Dengan ditetapkan sebagai tersangka, maka Siskaeee terancam menjalani masa tahanan 10 tahun penjara. Siskaeee dkk disangkakan melanggar pasal 34 Undang-Undang Nomor 44 Tahun 2008 tentang Pornografi.

“Pasal 8 juncto Pasal 34 Undang-Undang Nomor 44 Tahun 2008 tentang Pornografi dipidana dengan pidana penjara paling lama 10 tahun dan/atau pidana denda paling banyak Rp 5 miliar,” ujar Dirkrimsus Polda Metro Jaya Kombes Ade Safri Simanjuntak kepada awak media, Kamis (28/12/2023).

Adapun para pemeran ditetapkan menjadi tersangka yakni Siskaeee atau FCNS alias S, Anisa Tasya Amelia alias Melly 3GP atau ATA alias M, Virly Virginia atau VV, Putri Lestari alias Jessica atau PPL, NL alias Caca Novita atau CN, Zafira Sun atau ZS; Arella Bellus atau ALP alias AB, MS, dan SNA.

Di samping itu, dua tersangka pemeran pria telah dijadikan tersangka sebelumnya ialah Bima Prawira (BP) dan Fatra Ardianata (AFL).
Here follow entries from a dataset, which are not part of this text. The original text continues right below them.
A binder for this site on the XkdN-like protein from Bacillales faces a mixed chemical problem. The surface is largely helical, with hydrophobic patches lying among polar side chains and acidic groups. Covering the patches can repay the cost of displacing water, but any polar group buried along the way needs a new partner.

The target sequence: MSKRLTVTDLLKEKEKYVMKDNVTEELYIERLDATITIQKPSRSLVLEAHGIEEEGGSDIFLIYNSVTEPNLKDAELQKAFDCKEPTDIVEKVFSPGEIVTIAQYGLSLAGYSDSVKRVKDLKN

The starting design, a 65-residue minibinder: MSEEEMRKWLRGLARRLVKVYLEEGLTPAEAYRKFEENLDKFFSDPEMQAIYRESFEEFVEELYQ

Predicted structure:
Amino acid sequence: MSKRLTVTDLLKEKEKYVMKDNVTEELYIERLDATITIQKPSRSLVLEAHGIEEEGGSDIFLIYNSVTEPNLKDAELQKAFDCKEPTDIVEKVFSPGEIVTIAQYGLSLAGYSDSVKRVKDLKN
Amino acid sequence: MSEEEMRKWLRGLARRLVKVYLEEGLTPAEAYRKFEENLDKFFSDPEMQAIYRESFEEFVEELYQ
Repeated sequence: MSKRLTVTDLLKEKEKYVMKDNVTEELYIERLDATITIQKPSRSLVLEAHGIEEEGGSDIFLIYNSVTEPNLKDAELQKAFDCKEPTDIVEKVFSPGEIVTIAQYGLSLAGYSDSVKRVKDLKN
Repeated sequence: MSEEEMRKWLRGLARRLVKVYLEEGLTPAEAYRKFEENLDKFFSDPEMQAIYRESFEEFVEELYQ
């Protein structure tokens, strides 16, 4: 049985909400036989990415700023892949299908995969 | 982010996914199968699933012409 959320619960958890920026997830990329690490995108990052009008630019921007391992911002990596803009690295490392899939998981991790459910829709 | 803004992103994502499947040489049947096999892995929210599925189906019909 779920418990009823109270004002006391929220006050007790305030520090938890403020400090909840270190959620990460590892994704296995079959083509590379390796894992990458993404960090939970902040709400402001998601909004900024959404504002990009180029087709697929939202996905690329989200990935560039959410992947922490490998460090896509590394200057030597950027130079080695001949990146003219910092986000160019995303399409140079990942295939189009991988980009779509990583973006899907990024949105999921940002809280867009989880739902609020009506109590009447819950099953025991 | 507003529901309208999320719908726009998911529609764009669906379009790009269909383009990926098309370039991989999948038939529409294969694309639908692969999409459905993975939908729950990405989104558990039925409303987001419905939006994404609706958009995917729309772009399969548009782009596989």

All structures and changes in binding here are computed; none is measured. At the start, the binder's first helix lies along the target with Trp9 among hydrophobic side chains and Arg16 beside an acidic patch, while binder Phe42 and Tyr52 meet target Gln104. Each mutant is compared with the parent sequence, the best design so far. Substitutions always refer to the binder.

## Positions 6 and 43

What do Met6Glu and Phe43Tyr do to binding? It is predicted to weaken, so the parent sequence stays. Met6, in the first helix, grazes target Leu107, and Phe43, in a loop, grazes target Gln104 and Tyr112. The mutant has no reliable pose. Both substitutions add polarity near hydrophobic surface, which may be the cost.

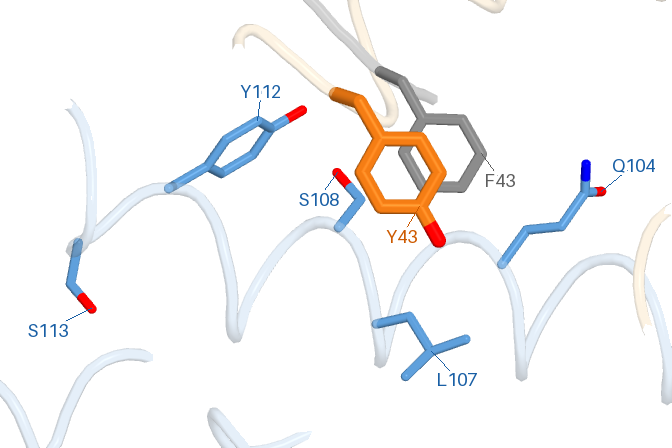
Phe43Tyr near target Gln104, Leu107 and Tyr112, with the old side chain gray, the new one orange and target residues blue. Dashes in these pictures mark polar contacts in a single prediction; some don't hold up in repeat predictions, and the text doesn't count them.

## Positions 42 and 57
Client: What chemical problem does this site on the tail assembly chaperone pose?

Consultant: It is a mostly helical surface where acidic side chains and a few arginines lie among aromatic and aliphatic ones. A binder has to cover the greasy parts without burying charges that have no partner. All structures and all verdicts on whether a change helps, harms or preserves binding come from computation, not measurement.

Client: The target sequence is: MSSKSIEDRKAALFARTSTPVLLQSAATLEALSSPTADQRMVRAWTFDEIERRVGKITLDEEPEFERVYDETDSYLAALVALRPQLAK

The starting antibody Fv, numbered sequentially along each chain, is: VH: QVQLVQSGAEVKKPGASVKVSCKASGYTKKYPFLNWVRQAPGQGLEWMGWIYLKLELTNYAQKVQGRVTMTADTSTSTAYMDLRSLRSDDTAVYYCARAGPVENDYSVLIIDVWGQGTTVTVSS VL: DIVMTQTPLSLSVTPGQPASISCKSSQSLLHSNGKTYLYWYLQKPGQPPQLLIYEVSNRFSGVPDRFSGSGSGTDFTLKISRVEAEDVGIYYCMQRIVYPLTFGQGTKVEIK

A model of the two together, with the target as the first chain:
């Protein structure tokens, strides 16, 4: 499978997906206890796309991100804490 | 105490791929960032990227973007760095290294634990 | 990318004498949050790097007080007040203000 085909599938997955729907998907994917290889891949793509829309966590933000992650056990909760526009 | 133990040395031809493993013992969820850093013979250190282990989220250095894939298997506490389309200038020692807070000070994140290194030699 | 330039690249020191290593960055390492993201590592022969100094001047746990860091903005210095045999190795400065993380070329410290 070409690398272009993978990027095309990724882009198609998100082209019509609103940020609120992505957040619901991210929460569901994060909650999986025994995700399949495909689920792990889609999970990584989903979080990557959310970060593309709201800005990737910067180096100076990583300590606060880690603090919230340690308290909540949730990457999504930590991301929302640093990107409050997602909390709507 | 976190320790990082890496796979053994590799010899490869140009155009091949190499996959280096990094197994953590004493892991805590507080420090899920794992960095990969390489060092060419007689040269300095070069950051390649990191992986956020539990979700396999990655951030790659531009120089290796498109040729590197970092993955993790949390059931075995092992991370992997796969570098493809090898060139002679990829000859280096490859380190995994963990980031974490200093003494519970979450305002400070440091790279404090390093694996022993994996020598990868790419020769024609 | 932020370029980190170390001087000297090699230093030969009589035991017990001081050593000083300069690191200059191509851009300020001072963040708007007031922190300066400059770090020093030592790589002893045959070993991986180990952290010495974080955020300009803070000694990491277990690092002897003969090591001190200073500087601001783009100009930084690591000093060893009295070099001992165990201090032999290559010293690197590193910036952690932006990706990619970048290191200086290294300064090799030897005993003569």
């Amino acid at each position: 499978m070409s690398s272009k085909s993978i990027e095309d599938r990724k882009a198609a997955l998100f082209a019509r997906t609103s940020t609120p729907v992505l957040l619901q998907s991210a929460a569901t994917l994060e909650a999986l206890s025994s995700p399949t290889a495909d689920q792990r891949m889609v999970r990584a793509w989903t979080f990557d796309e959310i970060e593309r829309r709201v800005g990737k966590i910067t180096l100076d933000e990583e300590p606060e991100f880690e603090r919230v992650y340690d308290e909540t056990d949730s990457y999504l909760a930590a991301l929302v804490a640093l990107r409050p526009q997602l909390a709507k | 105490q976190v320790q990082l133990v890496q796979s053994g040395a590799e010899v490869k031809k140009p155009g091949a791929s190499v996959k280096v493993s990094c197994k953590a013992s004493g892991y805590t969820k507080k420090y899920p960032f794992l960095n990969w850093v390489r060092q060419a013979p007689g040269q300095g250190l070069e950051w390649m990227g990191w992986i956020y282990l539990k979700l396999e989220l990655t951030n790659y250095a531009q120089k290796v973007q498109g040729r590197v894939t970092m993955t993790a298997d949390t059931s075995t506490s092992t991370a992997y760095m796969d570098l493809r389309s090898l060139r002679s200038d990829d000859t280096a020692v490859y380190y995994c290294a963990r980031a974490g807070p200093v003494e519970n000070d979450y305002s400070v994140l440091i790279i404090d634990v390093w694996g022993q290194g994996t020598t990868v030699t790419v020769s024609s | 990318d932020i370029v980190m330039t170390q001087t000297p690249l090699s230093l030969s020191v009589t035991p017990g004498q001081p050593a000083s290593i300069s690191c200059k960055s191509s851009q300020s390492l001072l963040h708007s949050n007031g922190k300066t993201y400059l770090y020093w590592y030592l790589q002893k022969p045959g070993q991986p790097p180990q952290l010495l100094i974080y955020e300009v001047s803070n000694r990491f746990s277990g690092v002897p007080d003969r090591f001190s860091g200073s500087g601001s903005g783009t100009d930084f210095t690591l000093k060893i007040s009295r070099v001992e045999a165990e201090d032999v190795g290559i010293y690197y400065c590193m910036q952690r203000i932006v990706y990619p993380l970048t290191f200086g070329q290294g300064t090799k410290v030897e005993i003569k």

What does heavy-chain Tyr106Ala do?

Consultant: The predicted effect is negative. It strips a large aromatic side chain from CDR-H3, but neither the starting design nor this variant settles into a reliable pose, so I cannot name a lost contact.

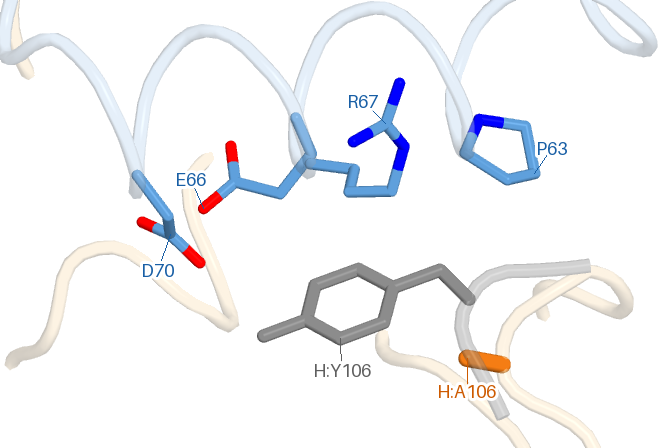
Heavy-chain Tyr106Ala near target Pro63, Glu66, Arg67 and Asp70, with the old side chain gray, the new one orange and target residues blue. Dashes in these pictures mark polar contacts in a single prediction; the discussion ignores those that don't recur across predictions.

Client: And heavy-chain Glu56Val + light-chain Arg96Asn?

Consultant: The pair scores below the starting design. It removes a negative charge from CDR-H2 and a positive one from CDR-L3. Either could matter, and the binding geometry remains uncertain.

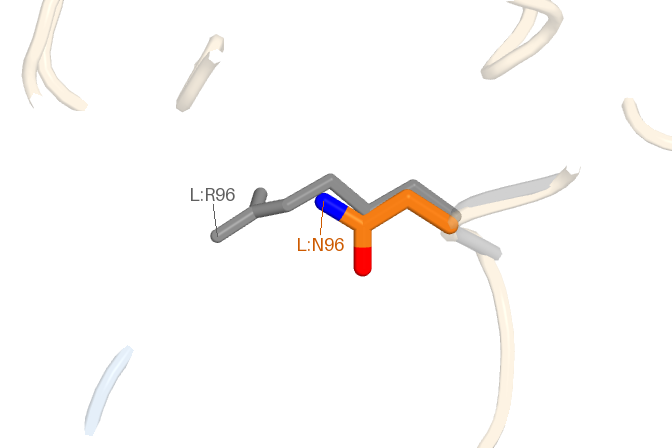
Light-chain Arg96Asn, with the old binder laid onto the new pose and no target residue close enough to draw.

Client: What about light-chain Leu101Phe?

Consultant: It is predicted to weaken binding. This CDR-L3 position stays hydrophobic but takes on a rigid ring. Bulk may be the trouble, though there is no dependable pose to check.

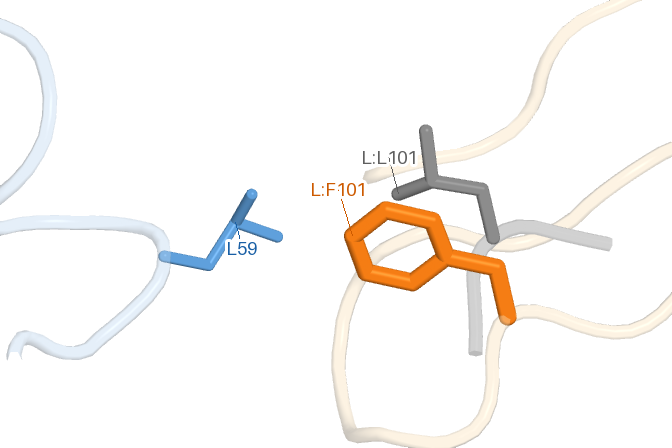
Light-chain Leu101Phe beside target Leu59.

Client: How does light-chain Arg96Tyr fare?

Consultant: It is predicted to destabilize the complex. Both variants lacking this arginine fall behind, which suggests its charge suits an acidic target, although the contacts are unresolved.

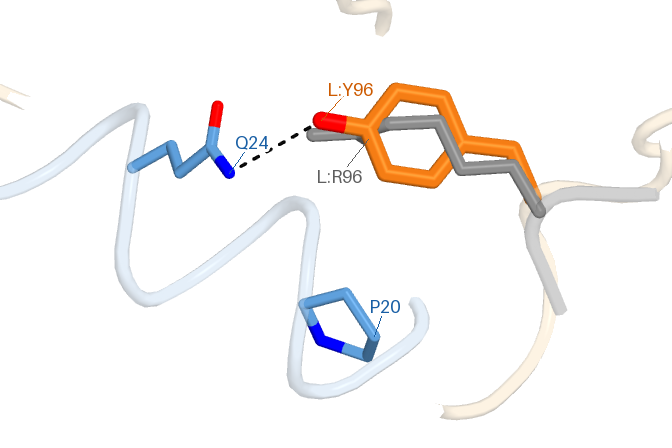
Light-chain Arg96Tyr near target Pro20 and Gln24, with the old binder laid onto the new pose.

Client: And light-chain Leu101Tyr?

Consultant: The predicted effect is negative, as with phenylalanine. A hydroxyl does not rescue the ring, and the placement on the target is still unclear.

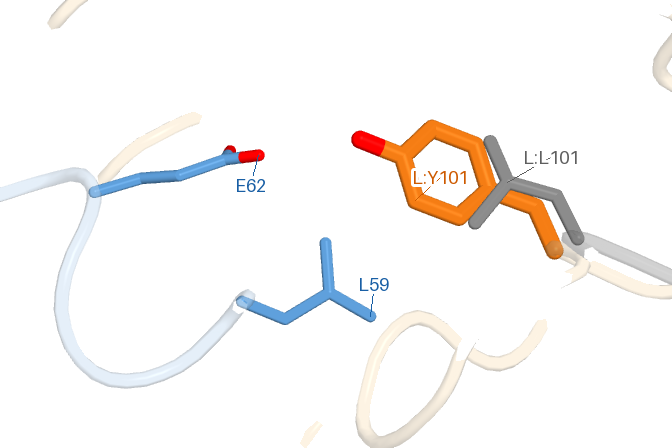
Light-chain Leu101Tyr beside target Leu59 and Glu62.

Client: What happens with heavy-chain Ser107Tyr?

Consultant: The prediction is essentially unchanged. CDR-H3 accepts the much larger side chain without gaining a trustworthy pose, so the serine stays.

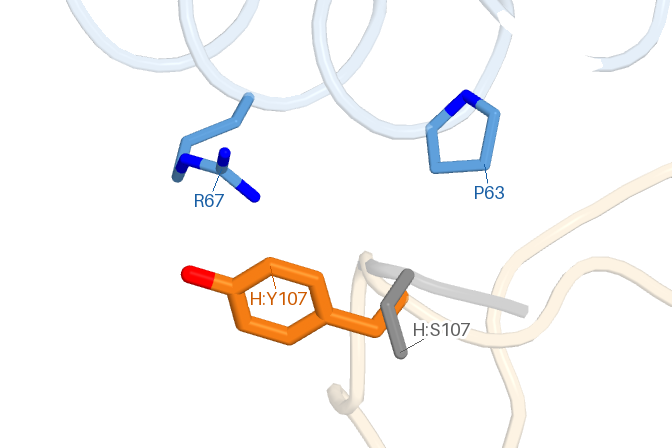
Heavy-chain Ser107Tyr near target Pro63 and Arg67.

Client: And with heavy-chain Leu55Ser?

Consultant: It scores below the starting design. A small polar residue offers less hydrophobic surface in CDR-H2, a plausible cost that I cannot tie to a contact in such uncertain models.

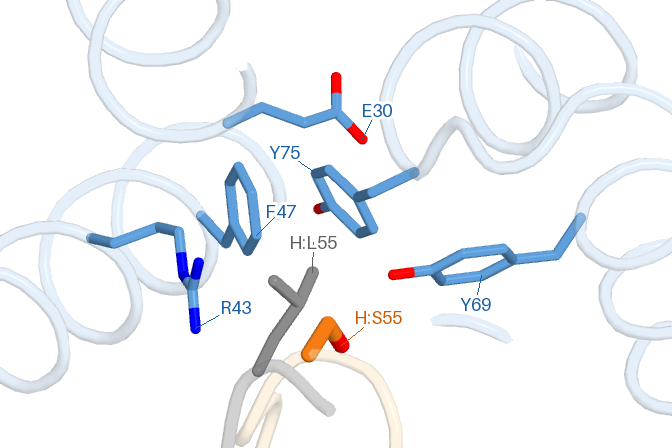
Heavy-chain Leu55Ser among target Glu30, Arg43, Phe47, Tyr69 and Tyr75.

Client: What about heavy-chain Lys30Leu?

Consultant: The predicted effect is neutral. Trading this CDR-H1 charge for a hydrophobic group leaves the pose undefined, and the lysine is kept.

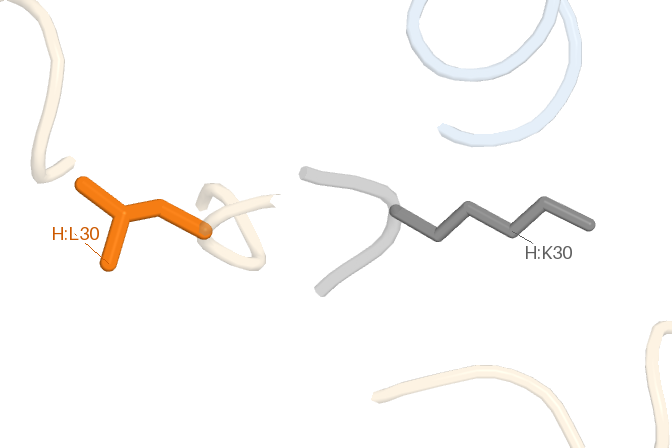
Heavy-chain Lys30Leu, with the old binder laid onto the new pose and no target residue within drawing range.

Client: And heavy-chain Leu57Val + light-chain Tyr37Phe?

Sedangkan untuk lima orang lainnya telah ditetapkan sebagai tersangka dalam kasus film porno ini. Mereka ialah laki-laki I sebagai sutradara, admin website, pemilik dan juga sebagai produser. Selain itu, ada laki-laki JAAS yang berperan sebagai kameramen, laki-laki AIS sebagai sebagai editor, dan laki-laki AT sebagai sound engineering. Ada juga wanita SE yang berperan sebagai sekretaris sekaligus pemeran film.

Sebelum diciduk, mereka rupanya telah menghasilkan 120 film porno sejak 2022. Bukan cuma itu, mereka juga meraup keuntungan mencapai Rp 500 juta.

Atas kasus itu, kelima tersangka dijerat Pasal 27 ayat 1 juncto Pasal 45 ayat 1 dan/atau Pasal 34 ayat 1 juncto Pasal 50 Undang-Undang Nomor 19 Tahun 2016 tentang Perubahan atas Undang-Undang Nomor 11 Tahun 2008 tentang Informasi dan Transaksi Elektronik dan/atau Pasal 4 ayat 1 juncto Pasal 29 dan/atau Pasal 4 ayat 2 juncto Pasal 30 dan/atau Pasal 7 juncto Pasal 33 dan/atau Pasal 8 juncto Pasal 39 dan/atau Pasal 9 juncto Pasal 35 Undang-Undang Nomor 44 Tahun 2008 tentang Pornografi.